Biru serta anak buah nya main tembak musuh tanpa ampun, anak buah Alvin tinggal beberapa orang yang membelah diri menggunakan senjata pun, Tapi itu pun pada sembunyi.


Biru mempercayakan sisa anak buah Alvin ke Dito yang mengurus nya. ia dan ketiga sahabat nya berjalan cepat masuk ke gudang di mana Bhumi sudah tidak ada di depan mata mereka, entah kemana anak bungsu Biru itu bersembunyi. Yang jelas Biru ingin menjewer telinga anak nya yang Badung-badung susah di beri tahu.


Pasti bocah bocah lainnya pun ada di dalam sana. Tebak mereka prustasi sendiri akan kenakalan para anak anaknya. kalau terjadi sesuatu bagaimana coba ? Para papa papa macho ini sangat takut dengan amukan para istri mereka.


" Tadi benar Bhumi kan ?" Langit pun yakin tidak yakin dengan mata nya.


" Seperti itulah !" Dirgan menyahut seraya mata itu ke sana kemari menggerlya di setiap langkah nya mencari keberadaan Nata dan lainnya.


" Itu tandanya anak anak kita ada di dalam sana ?" Gema mempercepat langkahnya.


" Tadi sudah ku beri peringatan anak itu, tapi__ ah !" Biru speechless sendiri, tak habis pikir dengan keberanian para kurcil itu.


Mereka terus mengobrol dengan langkah cepat tapi penuh kewaspadaan dengan senjata api di tangan masing masing.
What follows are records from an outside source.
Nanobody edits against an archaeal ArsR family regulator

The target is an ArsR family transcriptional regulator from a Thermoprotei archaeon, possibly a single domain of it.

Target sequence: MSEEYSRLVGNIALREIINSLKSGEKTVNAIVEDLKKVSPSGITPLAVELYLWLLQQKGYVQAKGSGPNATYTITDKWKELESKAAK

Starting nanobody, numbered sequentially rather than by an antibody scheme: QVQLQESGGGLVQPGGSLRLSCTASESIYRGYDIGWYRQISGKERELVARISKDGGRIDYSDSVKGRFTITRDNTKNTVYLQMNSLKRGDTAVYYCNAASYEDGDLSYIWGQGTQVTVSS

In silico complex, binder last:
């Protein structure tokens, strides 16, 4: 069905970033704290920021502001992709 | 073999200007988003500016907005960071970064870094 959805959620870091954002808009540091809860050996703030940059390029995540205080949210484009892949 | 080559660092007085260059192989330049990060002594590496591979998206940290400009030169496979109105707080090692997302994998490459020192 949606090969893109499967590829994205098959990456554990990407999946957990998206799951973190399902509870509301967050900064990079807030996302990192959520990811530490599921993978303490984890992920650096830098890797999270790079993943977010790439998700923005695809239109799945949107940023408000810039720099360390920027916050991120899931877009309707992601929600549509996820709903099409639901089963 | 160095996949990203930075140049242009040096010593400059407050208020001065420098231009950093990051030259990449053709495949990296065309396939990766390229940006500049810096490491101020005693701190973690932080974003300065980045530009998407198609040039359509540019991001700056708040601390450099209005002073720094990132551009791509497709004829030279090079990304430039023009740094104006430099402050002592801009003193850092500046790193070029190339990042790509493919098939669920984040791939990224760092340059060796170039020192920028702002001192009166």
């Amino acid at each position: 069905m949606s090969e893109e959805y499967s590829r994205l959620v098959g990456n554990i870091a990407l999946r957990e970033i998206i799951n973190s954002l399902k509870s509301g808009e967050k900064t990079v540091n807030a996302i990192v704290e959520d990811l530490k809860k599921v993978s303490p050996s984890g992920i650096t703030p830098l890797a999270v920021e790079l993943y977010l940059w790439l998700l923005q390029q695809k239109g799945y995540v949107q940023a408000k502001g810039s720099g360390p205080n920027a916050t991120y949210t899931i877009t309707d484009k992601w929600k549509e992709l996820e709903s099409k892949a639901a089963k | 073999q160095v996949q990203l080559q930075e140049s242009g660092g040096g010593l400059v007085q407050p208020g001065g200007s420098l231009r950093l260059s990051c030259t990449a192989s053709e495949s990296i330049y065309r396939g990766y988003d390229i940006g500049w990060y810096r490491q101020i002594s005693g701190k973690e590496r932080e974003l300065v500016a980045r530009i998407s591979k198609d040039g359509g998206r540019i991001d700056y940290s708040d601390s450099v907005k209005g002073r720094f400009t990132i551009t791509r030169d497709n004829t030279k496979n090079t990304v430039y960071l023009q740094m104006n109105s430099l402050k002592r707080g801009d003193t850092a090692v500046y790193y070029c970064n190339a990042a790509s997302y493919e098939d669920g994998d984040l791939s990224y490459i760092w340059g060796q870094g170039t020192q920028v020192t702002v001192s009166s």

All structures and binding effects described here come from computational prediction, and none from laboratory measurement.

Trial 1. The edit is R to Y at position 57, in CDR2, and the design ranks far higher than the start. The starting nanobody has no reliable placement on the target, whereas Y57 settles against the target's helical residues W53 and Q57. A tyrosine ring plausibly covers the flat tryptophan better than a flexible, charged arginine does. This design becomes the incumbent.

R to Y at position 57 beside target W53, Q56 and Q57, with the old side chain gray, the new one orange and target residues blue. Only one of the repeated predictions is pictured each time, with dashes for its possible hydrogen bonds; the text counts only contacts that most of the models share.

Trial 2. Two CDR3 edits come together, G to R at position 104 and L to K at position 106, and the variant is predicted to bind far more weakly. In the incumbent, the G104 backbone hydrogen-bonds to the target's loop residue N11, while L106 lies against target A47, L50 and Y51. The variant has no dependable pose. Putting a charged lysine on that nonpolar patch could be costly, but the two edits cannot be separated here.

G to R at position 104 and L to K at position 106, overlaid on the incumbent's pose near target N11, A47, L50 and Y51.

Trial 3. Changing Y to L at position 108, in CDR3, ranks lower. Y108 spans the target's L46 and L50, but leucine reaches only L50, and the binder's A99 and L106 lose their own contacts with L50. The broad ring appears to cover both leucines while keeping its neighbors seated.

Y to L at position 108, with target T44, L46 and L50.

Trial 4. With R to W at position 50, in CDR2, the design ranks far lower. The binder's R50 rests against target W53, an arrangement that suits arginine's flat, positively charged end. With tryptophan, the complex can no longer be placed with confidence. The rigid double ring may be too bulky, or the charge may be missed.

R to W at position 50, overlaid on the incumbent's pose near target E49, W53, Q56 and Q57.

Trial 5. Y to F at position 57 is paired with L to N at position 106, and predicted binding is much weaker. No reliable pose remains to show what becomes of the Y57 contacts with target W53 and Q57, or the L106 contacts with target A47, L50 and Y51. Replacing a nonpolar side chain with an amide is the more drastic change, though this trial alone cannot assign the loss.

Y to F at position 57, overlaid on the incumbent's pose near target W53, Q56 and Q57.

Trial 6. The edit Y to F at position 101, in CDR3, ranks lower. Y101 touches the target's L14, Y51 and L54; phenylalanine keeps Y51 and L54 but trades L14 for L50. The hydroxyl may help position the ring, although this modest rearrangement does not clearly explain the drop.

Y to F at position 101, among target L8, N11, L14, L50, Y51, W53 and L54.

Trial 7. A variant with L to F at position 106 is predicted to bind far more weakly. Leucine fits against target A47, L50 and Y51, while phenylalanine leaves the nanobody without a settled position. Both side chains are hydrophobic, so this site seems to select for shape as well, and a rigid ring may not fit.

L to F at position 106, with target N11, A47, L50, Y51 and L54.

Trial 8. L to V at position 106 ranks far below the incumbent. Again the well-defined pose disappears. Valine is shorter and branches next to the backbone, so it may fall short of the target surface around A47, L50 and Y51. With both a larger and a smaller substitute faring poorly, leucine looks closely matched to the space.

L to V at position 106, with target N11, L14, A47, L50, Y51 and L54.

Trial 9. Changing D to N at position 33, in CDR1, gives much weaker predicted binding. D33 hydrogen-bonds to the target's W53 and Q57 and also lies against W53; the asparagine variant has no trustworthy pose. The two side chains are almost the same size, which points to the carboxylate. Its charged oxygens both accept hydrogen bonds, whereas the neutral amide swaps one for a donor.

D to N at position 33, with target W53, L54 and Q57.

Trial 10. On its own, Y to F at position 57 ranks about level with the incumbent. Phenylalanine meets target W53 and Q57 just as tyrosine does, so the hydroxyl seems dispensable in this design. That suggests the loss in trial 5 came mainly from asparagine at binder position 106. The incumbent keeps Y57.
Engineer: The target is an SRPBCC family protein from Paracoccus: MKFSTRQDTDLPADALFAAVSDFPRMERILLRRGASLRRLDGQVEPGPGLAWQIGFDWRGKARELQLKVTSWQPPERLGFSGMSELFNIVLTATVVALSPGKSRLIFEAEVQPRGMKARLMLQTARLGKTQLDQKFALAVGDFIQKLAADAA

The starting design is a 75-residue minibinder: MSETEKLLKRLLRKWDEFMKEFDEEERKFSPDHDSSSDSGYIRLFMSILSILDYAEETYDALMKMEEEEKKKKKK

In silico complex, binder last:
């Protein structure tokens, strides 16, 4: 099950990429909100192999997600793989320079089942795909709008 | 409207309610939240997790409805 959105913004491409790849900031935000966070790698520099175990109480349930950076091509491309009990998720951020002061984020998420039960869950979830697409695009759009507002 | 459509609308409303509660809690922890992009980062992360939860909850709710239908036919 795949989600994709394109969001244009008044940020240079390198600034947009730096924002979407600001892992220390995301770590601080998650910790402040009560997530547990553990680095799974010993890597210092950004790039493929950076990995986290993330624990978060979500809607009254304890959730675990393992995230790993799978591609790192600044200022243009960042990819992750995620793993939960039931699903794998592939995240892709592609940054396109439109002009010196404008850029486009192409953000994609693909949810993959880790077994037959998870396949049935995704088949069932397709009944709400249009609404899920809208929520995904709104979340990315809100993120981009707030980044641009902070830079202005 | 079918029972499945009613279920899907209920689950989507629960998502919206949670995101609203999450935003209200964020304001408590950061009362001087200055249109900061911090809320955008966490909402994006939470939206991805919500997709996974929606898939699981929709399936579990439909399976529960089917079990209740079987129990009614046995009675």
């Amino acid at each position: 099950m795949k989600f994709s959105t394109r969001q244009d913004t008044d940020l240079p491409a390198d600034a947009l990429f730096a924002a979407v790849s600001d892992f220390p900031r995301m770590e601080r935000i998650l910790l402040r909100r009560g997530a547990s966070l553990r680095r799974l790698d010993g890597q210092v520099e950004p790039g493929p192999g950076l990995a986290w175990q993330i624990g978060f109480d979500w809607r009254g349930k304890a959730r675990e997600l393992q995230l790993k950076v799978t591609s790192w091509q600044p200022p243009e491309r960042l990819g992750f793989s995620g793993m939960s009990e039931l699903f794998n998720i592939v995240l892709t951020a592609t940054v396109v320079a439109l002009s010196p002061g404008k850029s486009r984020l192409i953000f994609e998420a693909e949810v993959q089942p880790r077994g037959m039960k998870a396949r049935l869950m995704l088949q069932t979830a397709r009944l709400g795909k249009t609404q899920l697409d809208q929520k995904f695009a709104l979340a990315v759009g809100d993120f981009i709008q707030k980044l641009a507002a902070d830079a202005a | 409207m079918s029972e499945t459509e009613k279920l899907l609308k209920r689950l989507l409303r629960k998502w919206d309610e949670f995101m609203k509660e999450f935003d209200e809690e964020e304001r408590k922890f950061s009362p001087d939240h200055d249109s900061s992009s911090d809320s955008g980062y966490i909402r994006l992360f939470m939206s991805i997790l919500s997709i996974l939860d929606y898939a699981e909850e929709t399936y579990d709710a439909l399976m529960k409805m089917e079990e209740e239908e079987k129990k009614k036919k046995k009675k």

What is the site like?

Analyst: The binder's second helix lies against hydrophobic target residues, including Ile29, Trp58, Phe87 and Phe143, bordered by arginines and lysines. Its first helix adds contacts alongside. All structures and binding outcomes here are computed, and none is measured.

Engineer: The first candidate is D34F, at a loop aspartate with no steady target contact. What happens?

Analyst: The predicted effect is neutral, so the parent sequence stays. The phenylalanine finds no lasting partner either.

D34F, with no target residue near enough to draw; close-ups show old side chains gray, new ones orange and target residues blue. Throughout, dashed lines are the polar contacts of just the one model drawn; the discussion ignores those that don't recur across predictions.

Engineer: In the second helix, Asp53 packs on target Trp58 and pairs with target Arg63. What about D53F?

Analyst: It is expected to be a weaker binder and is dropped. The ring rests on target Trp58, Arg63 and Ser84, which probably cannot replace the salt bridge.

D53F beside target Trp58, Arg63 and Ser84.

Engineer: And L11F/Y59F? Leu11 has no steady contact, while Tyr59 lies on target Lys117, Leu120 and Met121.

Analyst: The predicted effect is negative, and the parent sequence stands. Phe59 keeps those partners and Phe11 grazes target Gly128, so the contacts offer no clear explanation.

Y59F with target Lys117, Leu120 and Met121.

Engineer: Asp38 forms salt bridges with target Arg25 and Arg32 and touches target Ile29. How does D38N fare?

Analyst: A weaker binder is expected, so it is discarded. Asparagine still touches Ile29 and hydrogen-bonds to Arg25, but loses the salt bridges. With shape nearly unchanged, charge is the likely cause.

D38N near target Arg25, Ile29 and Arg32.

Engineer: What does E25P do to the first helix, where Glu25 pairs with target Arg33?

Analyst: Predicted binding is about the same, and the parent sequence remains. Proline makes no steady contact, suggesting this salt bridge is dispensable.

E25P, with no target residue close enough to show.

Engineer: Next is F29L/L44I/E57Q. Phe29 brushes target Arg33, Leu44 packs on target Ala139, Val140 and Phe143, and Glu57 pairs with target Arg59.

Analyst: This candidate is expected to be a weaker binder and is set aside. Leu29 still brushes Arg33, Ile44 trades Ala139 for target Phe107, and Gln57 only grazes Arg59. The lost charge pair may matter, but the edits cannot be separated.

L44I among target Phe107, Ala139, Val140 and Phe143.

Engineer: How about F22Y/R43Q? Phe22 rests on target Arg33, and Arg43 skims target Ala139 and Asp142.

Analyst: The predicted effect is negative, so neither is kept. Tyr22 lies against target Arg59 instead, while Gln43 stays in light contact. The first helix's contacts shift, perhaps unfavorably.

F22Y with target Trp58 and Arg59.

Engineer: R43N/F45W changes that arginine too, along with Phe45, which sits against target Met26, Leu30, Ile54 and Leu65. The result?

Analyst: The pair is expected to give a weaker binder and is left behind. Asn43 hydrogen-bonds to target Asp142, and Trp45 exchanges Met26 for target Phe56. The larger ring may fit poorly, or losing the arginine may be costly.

Di sisi Nata, Ayah Vay ini belum mendapati keberadaan Alvin, semua ruangan sudah di telusuri, tinggal lantai atas. Pasti di atas guman nya.


Kaki terpincang itu pun melangkah pelan menaiki tangga besi menuju ke gudang atas.


Ibell dan para Kurcil melihat itu, semuanya melangkah ke arah Nata yang masih jauh di tempat nya.


Sementara Alvin, Benar adanya di lantai dua sedang bersembunyi, senjata ada di tangan nya dengan badan terluka terkena ledakan bom yang entah kenapa bom sialan itu berada di ruang kontrol nya.


" Gue kira anak anak itu cuma upil sampah. Ternyata pembawa masalah !" Alvin menggerutu kesal dalam hati, mengumpati bocah bocah itu. Pemicu masalah nya adalah si Kurcil hingga semua rencana nya berantakan yang sudah di setting dengan apik untuk Nata. Ekspektasi nya di luar dugaan. Damn !

__ADS_1


" ALVIN ! GUE TAHU LO DI SINI, KELUAR LAH KALAU LO BUKAN PECUNDANG !!!"


Alvin mendengar suara penuh amarah Nata, tubuh nya yang terluka terkena ledakan bom itu membuat tangan nya cedera hingga harus mempunyai siasat untuk menghadapi Nata yang walaupun sudah tertembak tapi amarah itu memberi kekuatan tersendiri.


" Untung bomnya sudah berfrekuensi rendah, kalau tidak, Sudah mati Gue !" Alvin menarik nafas sejenak. Sejurus mendongakkan kepalanya di balik kardus kardus dan doorr.


Shiiit..


Nata terloncat kaget dapat serangan tembakan tiba tiba, Tubuh itu pun reflek bersembunyi di balik rak penuh kardus debu entah apa isinya.


Door !


Suara tembakan saling membeli antara Alvin dan Nata membuat Biru dan lainnya menyadari titik suara ribut itu.


" Dari lantai atas." Dirgan berlari duluan di susul Biru, Langit dan Gema. Tapi Gema dan Biru menyadari ada suara dari arah lain menuju ke titik berdiri nya.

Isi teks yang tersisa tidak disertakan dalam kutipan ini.